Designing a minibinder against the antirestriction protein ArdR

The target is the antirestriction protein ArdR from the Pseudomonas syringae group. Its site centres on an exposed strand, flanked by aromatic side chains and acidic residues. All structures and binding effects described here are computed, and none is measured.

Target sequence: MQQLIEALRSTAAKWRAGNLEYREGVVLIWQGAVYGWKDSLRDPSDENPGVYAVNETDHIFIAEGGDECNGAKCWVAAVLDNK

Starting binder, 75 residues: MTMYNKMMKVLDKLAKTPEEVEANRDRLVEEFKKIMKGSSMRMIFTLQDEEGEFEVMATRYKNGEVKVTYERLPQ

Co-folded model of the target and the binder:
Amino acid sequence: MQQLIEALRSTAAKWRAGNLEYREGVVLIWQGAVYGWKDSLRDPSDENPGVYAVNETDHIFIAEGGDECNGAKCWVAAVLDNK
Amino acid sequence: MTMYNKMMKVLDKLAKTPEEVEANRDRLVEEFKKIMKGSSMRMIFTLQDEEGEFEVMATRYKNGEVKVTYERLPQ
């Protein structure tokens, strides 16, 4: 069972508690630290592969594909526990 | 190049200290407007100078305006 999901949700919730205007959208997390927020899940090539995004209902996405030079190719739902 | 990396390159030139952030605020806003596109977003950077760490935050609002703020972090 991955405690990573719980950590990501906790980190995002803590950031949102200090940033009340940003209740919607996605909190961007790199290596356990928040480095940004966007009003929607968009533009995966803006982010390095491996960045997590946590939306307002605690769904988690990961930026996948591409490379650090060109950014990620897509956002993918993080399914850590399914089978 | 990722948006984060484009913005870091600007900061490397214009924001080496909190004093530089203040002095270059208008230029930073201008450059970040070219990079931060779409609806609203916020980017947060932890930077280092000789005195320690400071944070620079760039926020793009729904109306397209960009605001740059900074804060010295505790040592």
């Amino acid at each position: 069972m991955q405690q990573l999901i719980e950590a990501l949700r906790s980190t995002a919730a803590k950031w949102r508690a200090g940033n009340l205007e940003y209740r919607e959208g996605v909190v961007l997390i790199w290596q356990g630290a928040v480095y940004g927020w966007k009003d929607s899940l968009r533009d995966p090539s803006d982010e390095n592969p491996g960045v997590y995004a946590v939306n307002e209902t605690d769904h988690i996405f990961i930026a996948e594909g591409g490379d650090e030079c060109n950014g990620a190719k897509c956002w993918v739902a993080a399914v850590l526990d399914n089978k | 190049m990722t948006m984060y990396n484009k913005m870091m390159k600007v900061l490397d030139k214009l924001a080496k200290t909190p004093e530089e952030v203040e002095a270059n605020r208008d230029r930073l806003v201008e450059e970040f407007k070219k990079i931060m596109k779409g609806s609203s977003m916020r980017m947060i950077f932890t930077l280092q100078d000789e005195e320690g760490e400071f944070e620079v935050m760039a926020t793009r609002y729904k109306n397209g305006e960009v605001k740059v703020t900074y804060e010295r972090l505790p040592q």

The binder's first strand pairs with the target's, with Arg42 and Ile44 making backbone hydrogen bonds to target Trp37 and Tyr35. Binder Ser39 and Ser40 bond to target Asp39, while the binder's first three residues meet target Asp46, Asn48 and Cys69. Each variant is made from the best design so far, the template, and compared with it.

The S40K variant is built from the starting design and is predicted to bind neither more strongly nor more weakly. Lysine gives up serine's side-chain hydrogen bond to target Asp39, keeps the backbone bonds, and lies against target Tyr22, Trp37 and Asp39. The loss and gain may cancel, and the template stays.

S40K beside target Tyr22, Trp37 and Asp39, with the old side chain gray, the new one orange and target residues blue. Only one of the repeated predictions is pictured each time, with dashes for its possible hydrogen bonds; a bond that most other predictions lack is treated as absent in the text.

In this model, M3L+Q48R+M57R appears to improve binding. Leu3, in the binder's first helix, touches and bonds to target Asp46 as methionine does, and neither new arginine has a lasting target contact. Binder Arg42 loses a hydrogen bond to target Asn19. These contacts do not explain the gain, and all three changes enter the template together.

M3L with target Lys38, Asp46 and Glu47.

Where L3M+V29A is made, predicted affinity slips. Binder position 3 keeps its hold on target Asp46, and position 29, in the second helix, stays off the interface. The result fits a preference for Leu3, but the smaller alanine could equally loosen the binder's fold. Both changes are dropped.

...

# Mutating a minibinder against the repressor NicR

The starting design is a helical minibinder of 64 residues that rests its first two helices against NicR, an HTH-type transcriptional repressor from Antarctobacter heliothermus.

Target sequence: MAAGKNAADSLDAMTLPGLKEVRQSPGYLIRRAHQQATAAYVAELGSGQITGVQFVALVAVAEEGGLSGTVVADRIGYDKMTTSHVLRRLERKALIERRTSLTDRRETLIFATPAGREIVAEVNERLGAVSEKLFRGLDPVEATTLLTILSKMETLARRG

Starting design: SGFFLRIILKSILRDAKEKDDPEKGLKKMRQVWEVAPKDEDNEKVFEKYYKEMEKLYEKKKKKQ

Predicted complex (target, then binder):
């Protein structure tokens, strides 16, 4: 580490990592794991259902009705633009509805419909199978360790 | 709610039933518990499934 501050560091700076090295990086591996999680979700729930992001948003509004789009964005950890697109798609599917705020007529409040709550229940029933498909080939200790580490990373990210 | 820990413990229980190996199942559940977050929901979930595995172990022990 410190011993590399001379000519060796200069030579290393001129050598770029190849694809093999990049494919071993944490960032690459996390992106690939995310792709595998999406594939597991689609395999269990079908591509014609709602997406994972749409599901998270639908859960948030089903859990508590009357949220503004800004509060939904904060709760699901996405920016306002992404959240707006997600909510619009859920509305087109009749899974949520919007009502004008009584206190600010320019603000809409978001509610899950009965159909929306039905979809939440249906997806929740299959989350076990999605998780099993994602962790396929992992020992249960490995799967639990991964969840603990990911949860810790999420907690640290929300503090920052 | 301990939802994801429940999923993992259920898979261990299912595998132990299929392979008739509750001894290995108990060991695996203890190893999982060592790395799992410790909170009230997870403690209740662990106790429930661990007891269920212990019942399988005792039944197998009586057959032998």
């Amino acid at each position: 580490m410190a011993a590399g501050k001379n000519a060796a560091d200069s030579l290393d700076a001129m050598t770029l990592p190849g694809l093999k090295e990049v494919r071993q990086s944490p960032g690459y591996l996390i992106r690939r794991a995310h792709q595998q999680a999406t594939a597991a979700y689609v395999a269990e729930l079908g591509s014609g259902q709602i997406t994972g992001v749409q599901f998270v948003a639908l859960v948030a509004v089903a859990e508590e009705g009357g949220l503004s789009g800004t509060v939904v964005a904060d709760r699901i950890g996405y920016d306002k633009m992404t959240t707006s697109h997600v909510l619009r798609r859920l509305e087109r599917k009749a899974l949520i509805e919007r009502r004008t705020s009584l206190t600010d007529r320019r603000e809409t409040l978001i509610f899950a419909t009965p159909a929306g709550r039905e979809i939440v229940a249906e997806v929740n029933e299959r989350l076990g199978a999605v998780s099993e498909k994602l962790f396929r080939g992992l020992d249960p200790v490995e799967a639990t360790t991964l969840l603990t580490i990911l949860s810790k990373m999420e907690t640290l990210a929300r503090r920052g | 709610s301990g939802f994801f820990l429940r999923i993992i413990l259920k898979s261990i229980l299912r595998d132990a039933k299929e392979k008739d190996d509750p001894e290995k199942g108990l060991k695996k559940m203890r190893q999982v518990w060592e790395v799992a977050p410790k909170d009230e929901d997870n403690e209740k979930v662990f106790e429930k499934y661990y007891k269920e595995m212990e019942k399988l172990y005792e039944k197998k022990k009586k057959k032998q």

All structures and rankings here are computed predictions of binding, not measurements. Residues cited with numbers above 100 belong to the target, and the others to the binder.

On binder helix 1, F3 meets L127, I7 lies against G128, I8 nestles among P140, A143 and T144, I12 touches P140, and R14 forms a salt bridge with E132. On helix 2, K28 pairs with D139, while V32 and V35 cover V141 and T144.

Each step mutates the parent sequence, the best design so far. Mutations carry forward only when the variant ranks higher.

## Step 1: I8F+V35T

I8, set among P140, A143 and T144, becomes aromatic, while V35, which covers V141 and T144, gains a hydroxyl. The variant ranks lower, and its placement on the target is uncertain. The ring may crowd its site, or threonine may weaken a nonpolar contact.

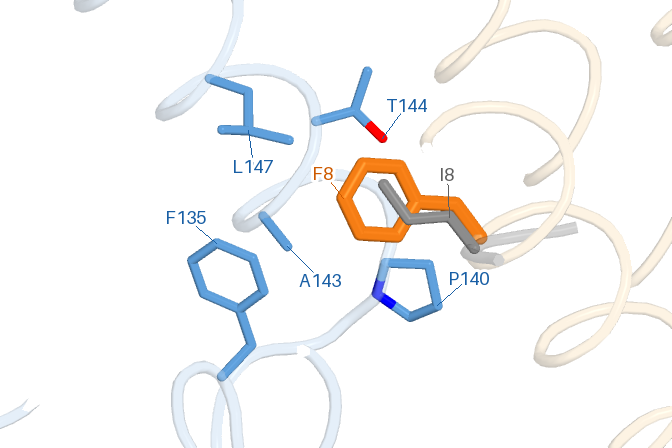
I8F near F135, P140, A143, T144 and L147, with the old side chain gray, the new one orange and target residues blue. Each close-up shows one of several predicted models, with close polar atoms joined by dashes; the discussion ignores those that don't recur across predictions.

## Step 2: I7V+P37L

■ WHAT YOU SHOULD DO ■
If a line in the records includes the string "made", copy it.

■ EXERCISE RESULT ■
The binder's first strand pairs with the target's, with Arg42 and Ile44 making backbone hydrogen bonds to target Trp37 and Tyr35. Binder Ser39 and Ser40 bond to target Asp39, while the binder's first three residues meet target Asp46, Asn48 and Cys69. Each variant is made from the best design so far, the template, and compared with it.
Where L3M+V29A is made, predicted affinity slips. Binder position 3 keeps its hold on target Asp46, and position 29, in the second helix, stays off the interface. The result fits a preference for Leu3, but the smaller alanine could equally loosen the binder's fold. Both changes are dropped.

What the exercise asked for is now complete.